The dispute highlights potential consumer protection risks as new electric vehicle brands enter the Australian market via third-party distributors. If these financial promises remain unfulfilled, it could erode buyer confidence in the transition to electric transport.
The owners purchased their vehicles through TrueEV, the Australian distributor for the XPeng brand [1]. According to reports, the $5,000 [1] incentive was promised to buyers as part of the sale agreement. However, many owners have not received the funds months after their purchase [2].
Those affected are now pursuing the payments themselves to recover the missing funds [1]. The delay has left a significant number of early adopters in a state of financial limbo, waiting for a rebate that was a condition of their purchase [2].
TrueEV serves as the primary link between the manufacturer and the local consumer. The current situation leaves motorists chasing a distributor for funds that were presented as a guaranteed benefit of the vehicle's acquisition [1].

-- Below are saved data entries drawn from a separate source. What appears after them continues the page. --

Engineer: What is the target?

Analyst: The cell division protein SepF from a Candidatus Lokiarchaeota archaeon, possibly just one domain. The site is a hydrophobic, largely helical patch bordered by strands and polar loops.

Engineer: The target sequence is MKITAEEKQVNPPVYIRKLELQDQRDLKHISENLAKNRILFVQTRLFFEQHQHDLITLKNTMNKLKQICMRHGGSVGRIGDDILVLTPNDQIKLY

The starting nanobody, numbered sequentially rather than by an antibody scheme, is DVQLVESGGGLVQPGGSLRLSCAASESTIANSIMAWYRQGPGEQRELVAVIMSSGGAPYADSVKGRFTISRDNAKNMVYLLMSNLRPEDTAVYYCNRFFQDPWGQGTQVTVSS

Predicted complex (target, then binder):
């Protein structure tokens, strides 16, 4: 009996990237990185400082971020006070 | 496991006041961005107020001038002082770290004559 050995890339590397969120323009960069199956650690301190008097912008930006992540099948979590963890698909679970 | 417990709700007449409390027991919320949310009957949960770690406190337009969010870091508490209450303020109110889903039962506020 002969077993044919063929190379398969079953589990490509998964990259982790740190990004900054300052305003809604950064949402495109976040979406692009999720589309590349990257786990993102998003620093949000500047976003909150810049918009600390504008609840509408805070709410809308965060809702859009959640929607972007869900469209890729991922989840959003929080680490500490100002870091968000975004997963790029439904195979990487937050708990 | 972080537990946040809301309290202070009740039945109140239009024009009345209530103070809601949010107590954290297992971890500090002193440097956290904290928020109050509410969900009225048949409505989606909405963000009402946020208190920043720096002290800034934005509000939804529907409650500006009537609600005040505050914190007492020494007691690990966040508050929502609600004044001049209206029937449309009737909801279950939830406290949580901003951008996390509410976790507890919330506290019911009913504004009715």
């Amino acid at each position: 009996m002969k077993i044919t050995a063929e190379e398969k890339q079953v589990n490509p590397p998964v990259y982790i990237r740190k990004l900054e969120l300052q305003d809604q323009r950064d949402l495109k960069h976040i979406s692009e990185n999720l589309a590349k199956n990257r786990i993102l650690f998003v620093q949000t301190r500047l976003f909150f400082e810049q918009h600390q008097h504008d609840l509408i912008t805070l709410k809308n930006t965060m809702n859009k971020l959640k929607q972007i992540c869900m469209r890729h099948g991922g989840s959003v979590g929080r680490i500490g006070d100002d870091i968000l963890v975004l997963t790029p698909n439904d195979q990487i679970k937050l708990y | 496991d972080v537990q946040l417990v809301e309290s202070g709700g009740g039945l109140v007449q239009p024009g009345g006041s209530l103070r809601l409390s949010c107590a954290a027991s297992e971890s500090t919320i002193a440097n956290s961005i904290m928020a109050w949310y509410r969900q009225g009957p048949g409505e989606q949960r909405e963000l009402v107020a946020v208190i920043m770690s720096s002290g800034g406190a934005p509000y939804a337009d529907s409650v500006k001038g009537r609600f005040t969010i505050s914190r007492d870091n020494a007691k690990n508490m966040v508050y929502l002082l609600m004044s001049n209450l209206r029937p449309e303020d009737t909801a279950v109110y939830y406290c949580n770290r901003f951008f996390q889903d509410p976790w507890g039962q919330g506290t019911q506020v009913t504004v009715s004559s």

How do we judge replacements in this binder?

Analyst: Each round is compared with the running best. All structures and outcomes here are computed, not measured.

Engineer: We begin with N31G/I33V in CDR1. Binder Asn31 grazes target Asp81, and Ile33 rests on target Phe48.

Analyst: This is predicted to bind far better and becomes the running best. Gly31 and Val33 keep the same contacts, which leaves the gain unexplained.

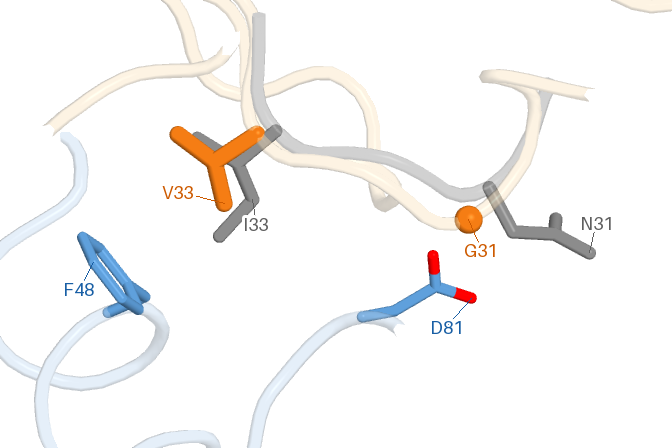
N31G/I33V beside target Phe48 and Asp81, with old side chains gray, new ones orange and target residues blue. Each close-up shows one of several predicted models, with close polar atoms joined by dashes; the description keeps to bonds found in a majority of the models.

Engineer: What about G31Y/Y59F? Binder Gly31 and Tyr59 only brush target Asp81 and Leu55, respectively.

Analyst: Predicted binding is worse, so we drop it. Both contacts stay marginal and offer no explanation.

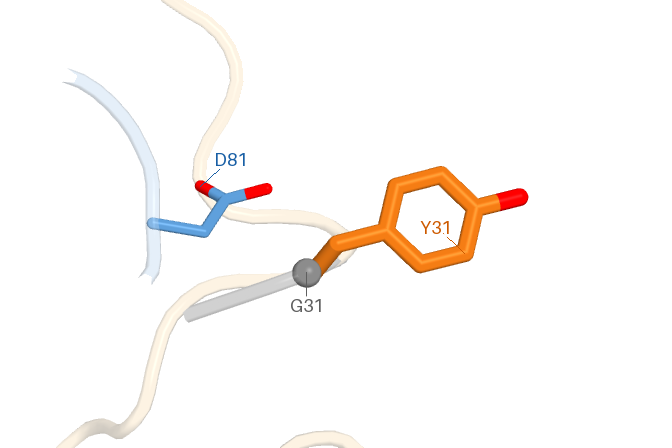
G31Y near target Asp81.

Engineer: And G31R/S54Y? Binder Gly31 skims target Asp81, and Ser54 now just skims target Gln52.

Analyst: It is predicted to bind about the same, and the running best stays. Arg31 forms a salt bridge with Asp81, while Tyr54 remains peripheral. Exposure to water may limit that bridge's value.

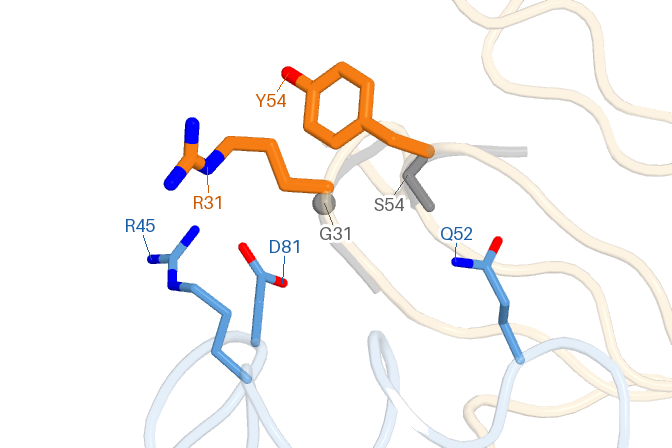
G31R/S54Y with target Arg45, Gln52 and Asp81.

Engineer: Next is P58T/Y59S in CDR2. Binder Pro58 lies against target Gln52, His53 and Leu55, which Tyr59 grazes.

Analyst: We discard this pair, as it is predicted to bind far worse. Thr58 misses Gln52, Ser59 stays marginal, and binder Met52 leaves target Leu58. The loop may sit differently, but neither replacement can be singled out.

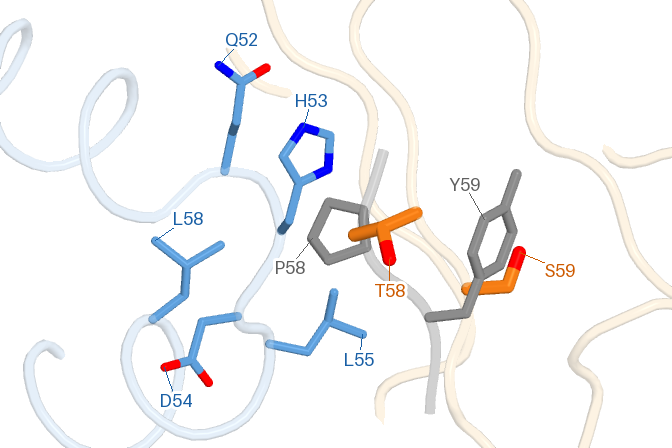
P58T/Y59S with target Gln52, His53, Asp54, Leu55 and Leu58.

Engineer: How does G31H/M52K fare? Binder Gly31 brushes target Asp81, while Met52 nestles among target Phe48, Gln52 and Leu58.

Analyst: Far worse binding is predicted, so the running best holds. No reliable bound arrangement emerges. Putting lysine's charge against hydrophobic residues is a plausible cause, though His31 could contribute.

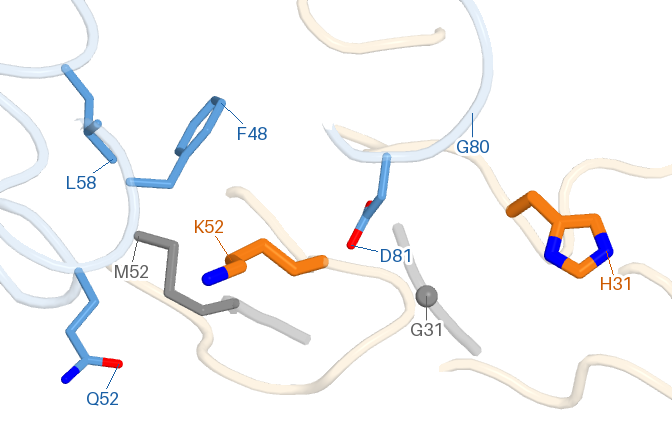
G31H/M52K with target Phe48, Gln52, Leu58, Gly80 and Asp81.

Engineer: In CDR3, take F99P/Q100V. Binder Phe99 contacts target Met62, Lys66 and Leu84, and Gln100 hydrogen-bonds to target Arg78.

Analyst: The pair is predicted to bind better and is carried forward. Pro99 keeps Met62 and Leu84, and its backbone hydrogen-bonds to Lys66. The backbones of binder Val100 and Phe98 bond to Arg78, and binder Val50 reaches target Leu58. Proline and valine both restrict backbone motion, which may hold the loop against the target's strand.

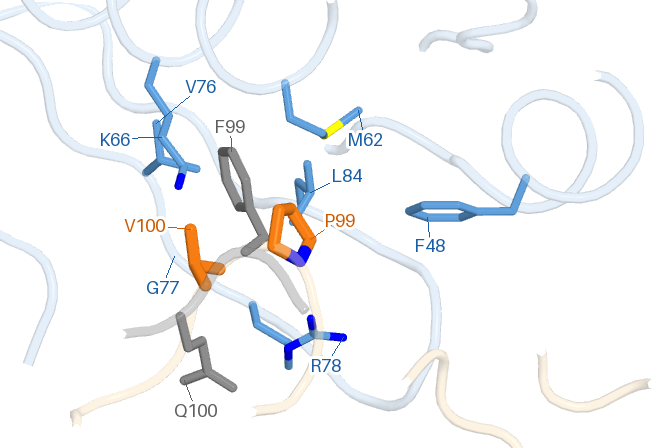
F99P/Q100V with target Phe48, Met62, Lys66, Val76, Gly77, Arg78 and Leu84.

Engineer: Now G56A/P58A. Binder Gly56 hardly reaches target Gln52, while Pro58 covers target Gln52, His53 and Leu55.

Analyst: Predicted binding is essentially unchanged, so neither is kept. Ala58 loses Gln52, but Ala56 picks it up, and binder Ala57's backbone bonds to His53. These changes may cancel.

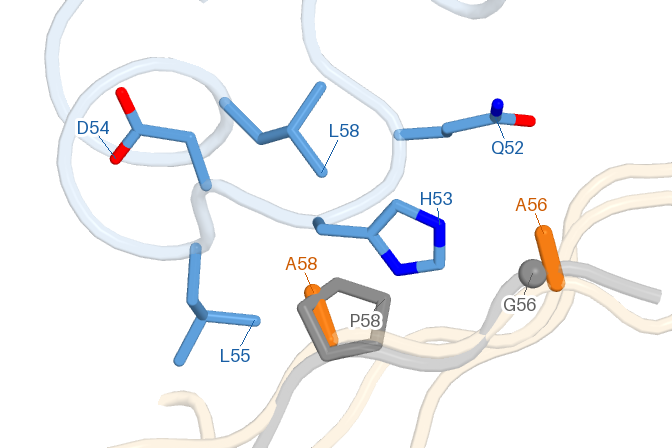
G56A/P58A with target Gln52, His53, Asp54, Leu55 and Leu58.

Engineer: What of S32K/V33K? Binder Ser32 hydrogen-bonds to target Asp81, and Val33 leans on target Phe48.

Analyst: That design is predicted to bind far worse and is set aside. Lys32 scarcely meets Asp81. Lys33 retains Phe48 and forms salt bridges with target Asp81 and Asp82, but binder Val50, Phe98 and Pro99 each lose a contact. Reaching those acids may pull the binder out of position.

While the specific cause for the payment delay has not been detailed, the volume of affected customers suggests a systemic failure in the cashback rollout [1]. Motorists continue to seek resolution as the time elapsed since the initial sales grows [2].
“Up to 200 Australian motorists who purchased XPeng electric vehicles are seeking a promised $5,000 cashback payment.”
This situation underscores the volatility of using third-party distributors for high-value asset sales. When a distributor like TrueEV fails to honor financial incentives, it creates a liability gap between the global manufacturer and the local consumer, potentially complicating legal recourse for buyers under Australian consumer law.